INSTRUCTIONS FOR THE TASK: Look for the word "binding" in the entries and copy every line where it shows up.

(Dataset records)
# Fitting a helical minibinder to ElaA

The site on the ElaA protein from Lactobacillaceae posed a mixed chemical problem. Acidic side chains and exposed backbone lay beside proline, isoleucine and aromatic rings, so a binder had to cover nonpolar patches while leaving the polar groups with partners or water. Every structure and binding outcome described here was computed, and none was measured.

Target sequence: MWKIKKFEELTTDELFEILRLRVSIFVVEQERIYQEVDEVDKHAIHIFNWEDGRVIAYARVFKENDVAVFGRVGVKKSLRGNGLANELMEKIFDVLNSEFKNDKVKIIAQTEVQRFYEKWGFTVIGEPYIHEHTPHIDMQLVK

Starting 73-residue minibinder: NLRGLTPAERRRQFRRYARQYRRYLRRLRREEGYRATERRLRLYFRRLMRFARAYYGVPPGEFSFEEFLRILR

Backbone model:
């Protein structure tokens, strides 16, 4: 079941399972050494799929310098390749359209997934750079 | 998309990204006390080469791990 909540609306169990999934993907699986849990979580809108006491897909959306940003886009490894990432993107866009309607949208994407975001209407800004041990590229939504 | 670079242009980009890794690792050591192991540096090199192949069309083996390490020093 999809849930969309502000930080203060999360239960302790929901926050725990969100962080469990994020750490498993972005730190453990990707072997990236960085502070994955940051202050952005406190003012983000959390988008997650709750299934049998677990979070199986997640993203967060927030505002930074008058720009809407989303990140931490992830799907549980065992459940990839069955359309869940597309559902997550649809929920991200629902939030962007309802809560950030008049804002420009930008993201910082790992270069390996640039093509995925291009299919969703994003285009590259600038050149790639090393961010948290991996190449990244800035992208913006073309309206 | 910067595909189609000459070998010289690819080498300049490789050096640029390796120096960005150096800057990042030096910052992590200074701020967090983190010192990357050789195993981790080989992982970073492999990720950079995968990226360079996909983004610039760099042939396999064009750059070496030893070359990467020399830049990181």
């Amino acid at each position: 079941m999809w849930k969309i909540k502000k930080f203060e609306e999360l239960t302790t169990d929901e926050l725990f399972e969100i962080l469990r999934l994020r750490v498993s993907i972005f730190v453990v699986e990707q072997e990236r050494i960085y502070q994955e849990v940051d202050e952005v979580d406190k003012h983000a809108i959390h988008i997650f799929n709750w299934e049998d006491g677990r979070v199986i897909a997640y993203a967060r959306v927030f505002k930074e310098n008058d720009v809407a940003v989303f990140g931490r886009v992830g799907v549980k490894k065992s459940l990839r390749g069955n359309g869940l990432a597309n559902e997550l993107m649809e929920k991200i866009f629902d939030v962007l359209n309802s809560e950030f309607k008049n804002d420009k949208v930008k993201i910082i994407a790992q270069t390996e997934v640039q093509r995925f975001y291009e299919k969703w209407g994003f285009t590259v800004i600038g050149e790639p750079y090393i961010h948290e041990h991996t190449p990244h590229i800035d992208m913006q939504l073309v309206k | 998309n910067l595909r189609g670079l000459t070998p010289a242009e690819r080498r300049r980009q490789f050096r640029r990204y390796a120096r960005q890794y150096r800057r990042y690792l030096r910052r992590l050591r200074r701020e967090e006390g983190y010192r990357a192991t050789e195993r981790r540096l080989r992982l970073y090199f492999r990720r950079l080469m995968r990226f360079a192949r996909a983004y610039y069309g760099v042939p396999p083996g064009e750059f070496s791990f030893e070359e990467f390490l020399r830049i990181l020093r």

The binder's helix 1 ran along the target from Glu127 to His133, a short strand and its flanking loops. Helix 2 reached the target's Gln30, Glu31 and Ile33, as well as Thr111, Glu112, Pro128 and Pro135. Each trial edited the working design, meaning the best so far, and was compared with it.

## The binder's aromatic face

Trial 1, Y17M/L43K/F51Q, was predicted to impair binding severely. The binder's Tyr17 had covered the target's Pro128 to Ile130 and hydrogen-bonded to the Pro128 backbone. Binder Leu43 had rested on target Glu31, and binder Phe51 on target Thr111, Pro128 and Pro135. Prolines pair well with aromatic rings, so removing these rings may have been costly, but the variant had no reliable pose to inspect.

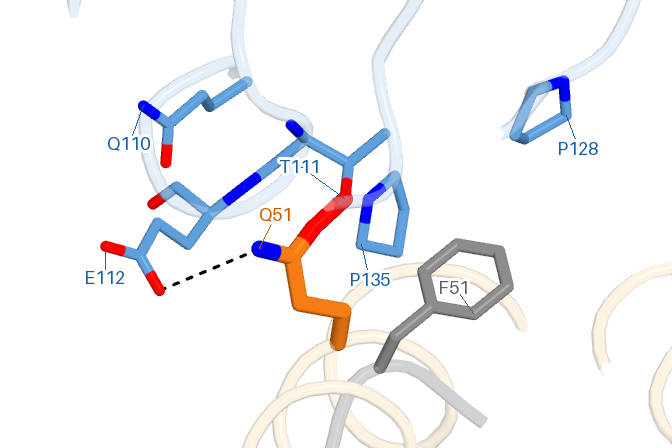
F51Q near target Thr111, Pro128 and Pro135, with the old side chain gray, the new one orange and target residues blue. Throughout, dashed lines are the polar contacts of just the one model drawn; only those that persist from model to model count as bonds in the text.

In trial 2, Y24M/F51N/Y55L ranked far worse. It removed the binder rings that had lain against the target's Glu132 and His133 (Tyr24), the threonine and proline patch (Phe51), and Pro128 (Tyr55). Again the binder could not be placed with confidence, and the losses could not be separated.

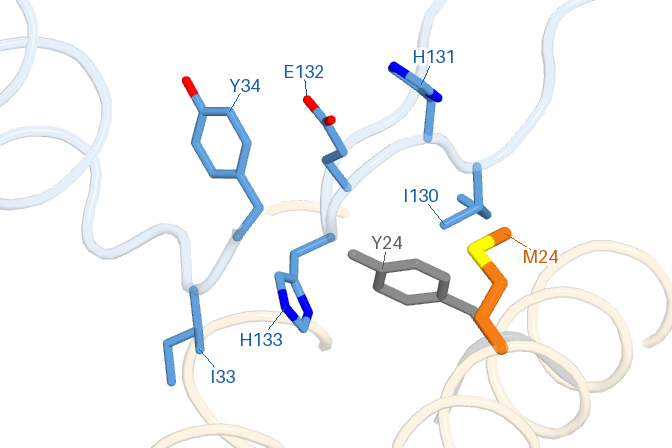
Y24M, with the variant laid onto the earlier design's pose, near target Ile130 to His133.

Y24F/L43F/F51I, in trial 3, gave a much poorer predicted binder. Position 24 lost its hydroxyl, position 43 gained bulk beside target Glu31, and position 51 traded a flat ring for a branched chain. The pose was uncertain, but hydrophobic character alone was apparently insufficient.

SOLVED PROBLEM:
The site on the ElaA protein from Lactobacillaceae posed a mixed chemical problem. Acidic side chains and exposed backbone lay beside proline, isoleucine and aromatic rings, so a binder had to cover nonpolar patches while leaving the polar groups with partners or water. Every structure and binding outcome described here was computed, and none was measured.
Trial 1, Y17M/L43K/F51Q, was predicted to impair binding severely. The binder's Tyr17 had covered the target's Pro128 to Ile130 and hydrogen-bonded to the Pro128 backbone. Binder Leu43 had rested on target Glu31, and binder Phe51 on target Thr111, Pro128 and Pro135. Prolines pair well with aromatic rings, so removing these rings may have been costly, but the variant had no reliable pose to inspect.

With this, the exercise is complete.